An Abel Spectrum of New Music


Mark Abel--Spectrum Isabel Bayrakdarian, soprano. Carol Rosenberger, piano; Hila Plitmann, soprano. Kindra Scharich, mezzo-soprano. Adam Millstein, violin. Max Opferkuch, clarinet; David Samuel, viola. Dominic Cheli, piano; Trio Barclay: Dennis Kim, violin. Jonah Kim, cello. Sean Kennard, piano; Jeff Garza, horn. Christy Kim, flute; Jeffrey LaDeur, piano. Delos DE 3592 Disc One: Total Time: 43:45 Disc Two: Total Time: 48:06 Recording: ****/**** Performance: ****/****


Spectrum is a collection of chamber music from composer Mark Abel. It is the sixth release of his work on the Delos label and here focuses on a balance of song cycles and smaller instrumental works. Artists featured here are also intimately connected to the label in some way or another which makes the collaborations here have an additional personal layer. The lyricism of Abel’s music creates instantly engaging music which is enhanced by his dramatic, modern harmonic language.

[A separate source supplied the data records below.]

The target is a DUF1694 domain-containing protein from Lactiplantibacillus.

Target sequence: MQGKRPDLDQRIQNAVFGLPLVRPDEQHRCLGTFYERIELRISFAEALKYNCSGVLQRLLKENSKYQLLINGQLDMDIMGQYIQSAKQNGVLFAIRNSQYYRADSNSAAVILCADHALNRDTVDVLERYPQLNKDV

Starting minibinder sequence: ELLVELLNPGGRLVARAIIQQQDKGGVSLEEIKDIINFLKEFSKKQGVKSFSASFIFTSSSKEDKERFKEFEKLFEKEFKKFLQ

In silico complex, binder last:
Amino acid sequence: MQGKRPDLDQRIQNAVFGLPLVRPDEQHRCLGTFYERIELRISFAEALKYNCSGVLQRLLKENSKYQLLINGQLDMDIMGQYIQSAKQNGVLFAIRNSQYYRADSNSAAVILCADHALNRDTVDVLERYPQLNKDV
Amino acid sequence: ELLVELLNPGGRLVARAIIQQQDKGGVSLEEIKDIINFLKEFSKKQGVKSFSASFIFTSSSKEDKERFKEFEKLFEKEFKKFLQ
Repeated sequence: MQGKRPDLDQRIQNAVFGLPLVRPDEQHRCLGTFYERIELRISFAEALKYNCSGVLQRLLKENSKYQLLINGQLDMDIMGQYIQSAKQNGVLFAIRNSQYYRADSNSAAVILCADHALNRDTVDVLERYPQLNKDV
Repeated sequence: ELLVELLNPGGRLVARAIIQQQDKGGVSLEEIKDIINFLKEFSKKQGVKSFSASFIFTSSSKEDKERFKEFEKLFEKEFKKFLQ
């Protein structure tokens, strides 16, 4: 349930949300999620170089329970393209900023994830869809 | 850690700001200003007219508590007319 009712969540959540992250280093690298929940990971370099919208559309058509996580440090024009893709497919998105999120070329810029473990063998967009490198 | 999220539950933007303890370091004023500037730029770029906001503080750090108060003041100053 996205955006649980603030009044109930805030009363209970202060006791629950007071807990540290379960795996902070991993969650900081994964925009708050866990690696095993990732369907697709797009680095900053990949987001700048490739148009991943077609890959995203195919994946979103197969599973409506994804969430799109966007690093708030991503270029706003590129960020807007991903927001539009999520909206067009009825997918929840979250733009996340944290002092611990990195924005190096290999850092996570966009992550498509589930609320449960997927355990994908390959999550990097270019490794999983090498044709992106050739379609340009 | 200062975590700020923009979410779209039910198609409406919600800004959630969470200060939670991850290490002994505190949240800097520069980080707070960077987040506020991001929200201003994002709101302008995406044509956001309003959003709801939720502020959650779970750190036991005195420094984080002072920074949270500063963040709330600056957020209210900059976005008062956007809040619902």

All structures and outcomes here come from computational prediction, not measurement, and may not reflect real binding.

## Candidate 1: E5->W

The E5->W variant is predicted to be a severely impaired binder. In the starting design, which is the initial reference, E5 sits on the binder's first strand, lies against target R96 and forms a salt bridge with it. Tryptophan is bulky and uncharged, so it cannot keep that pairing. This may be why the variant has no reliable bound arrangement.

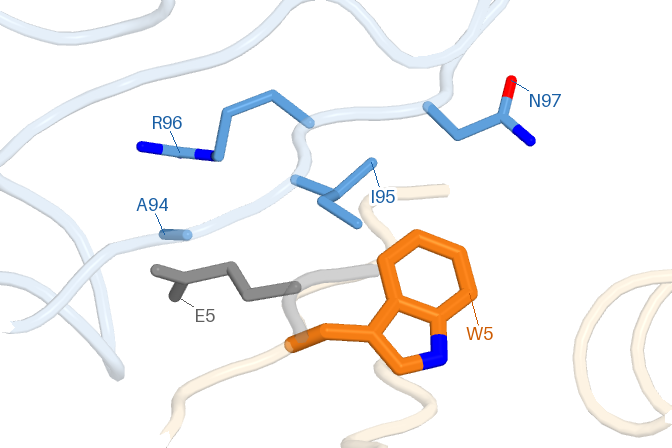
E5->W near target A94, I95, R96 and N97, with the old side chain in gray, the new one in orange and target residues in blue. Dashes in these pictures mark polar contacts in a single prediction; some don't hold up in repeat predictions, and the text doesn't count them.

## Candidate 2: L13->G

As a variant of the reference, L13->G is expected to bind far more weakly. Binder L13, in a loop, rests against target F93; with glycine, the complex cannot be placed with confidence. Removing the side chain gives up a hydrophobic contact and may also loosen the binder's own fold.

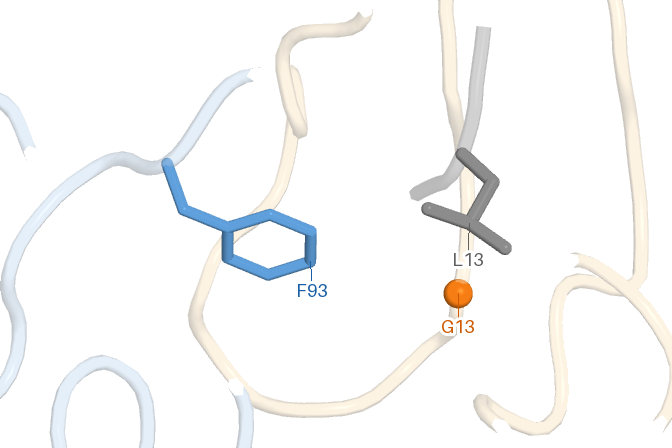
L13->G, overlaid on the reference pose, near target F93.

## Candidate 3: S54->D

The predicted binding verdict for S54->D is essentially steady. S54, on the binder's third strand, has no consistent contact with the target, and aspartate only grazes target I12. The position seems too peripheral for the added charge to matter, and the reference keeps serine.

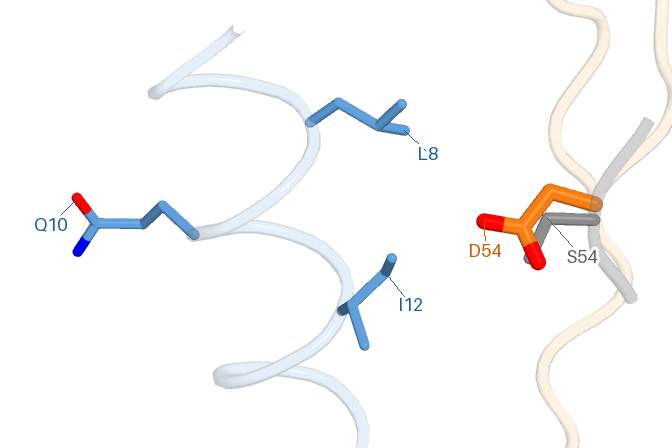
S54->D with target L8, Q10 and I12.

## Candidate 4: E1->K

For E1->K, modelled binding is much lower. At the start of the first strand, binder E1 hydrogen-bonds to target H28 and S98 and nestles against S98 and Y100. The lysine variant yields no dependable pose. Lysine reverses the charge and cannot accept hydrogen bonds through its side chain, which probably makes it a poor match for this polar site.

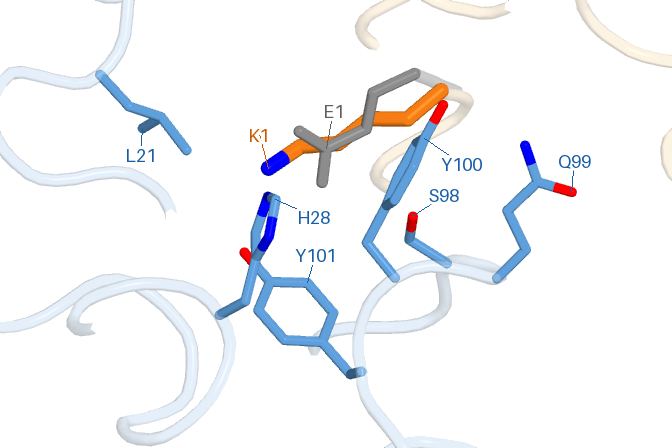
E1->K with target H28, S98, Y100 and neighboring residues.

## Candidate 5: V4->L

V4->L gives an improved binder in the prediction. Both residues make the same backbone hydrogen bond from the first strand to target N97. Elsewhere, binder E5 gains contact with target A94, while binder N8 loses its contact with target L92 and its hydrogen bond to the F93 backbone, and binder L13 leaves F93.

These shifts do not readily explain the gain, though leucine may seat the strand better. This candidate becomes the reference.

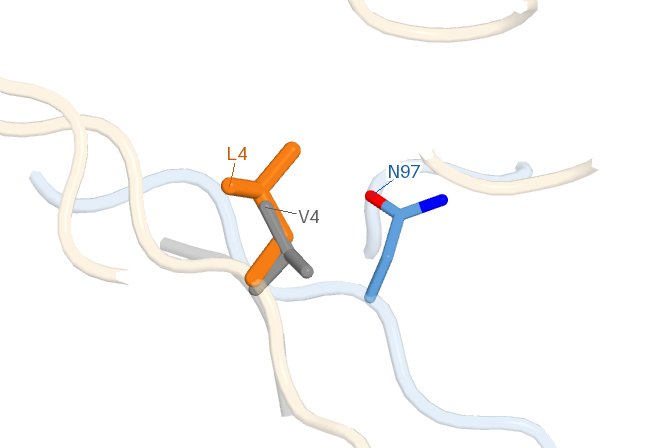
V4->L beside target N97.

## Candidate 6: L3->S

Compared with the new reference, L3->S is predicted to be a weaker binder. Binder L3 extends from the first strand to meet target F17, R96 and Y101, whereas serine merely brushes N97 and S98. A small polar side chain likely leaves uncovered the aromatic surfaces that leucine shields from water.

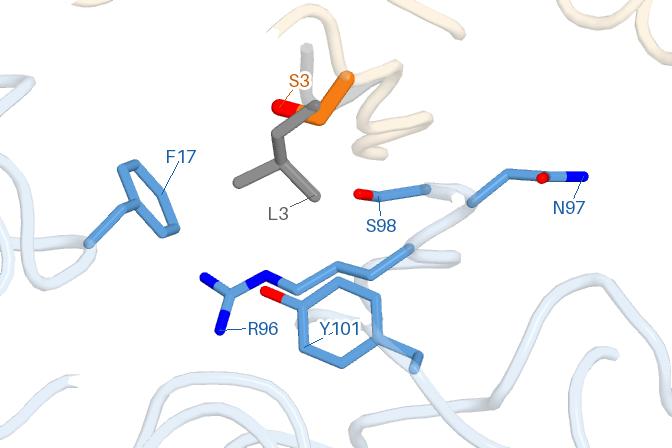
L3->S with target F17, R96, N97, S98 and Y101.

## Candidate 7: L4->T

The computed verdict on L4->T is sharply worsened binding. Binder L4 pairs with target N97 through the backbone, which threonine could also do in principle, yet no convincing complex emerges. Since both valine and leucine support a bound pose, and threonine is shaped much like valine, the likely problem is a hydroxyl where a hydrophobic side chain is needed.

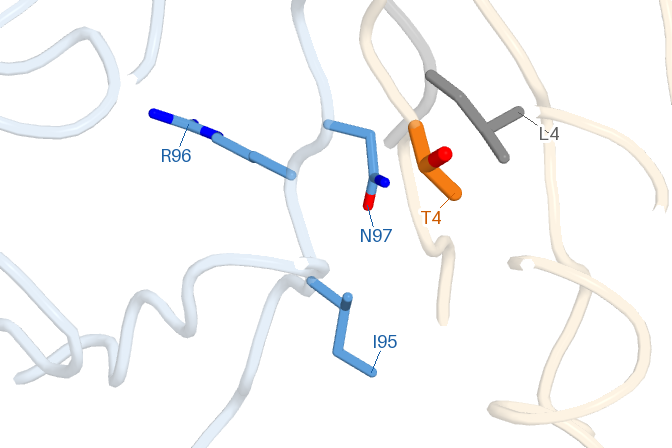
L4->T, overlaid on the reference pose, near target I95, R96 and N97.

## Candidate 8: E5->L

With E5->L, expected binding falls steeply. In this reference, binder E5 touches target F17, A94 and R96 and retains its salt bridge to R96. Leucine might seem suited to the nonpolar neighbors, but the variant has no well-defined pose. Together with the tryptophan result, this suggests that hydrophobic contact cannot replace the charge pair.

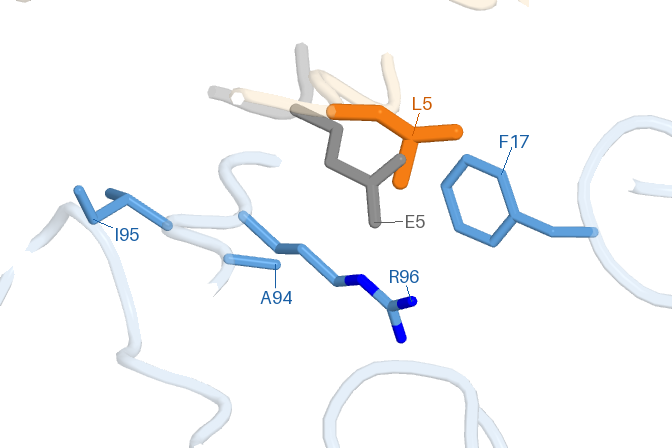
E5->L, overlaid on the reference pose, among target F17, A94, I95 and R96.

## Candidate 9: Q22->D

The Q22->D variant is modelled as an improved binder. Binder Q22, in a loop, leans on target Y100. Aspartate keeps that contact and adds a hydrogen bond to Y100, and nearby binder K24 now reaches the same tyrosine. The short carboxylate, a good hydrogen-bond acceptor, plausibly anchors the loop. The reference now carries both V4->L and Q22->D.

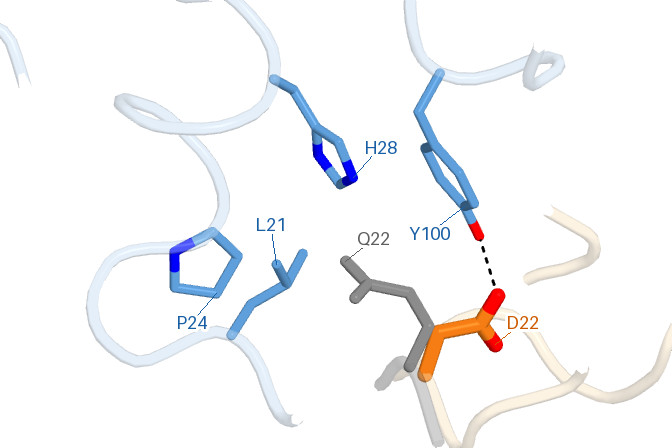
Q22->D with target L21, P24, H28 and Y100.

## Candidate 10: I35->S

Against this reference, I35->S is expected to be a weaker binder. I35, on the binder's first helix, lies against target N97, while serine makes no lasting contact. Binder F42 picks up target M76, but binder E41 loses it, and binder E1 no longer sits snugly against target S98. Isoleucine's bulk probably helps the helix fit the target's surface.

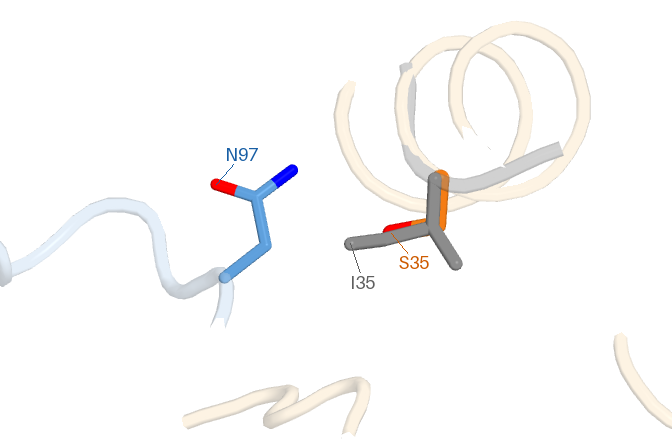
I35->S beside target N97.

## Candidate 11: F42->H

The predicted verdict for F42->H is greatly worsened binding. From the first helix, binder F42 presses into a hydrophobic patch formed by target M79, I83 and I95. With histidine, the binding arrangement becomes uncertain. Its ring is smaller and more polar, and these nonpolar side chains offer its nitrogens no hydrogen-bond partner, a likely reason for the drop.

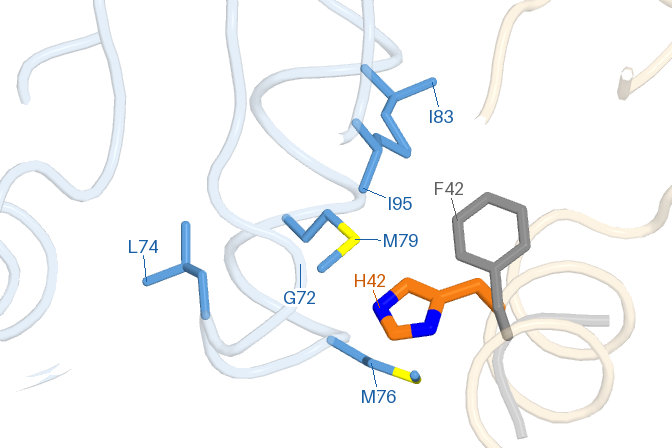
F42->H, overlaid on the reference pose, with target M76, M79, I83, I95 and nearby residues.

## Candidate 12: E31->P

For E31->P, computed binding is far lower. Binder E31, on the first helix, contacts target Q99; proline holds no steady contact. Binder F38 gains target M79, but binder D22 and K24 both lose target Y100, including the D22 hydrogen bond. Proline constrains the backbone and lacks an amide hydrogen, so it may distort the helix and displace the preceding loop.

Opening the first disc is Trois Femmes du Cinema whose texts Abel wrote to reflect on three international actresses: Anne Wiazemsky, Pina Pellicer, and Larisa Shepitko. “Anne”, the first song, has an almost noir-ish quality in its opening moments. The music itself has a richer, semi-romantic quality with perhaps a touch of the musical stage. It is a quite stunning little work that paves the way for some of the really lovely reflective moments that appear in “Pina”. This piece too has an interesting almost stream-of-consciousness feel that moves through a reflective sketch of her life. Chromaticism and a bit more dissonance come to the fore front in “Larisa”. Each song creates an interesting dramatic compositional approach coupled with interesting shifts into closer intervallic writing that may open up to more traditional arrival points. The cycle is reminiscent of some of the more advanced Sondheim musicals of which these pieces seem to inhabit as distant cousins. With texts by Kate Gale, “Two Scenes from the Book of Esther” provides a look at the iconic Biblical heroine. The music here is written for a chamber ensemble and is a sort of preliminary pairing of scenes for an opera-in-development. The opening scene moves us from a young Esther into a confrontation between her and the ousted queen Vashti. The accompaniment patterns sometimes have a little folkish rhythmic feel to them from time to time which adds some forward motion. There are also some quite gorgeous vocal lines here as Esther dreams a bit in the first song. It is an interesting diptych of music with a bit more modern dramatic style. Disc two closes with a setting of three songs, 1966, which serve a semi-autobiographical exploration of Abel’s life. The texts are also derived from his own early poetry and connect with his hopes and early life experiences in often beautiful moments.


The first chamber piece is a work for viola and piano. Reconciliation Day has aspects that can be heard in the opening cycle of disc one with its moodier qualities contrasted with burst of sound and forward motion. There is a jazzy, rhythmic feel that has a dance-like quality to help move things along with the calmer sections having a semi-impressionist quality. Out the Other Side is for violin, cello, and piano. A small motivic gesture becomes the launching point for this piece that involves some interesting dialogue between the three lines. The approach is somewhat episodic in nature in its pushing and pulling of musical ideas that come and go in brief spurts of sound. It is also interesting to hear Abel move between the more intense, dissonant segments, into a more traditional, extended harmonic mode. Rhythms also have a jazz edge, even a folkish one at times all leading to a somewhat upbeat, though abrupt ending. Disc two features the third chamber piece, The Long March for flute, horn, and piano. Abel takes us on a musical journey that allows him to explore the unique timbre of these two instruments against the, often exhilarating, piano interactions, including an extended cadenza-like section. The lyrical style here provides some quite stunning music that is enhanced by the performances.


After a couple pages of Abel’s reflections on the pieces here, the accompanying booklet focuses on information about the women of the opening song cycle along with the respective texts. Texts for the other cycles are also included (though the diction of all the performers is excellent on its own, this helps one consider the way the music is set). The bulk of the ample information though goes to information about all of the performers on the recording which is quite extensive for a project like this. The sound throughout has a nice immediacy with fine balance and ambience that warms the sound just a bit. Performances are all quite engaging and prove to be excellent advocates for Abel’s music. This is a fine collection of contemporary chamber music with a little bit of something for everyone across this recital of Abel’s work.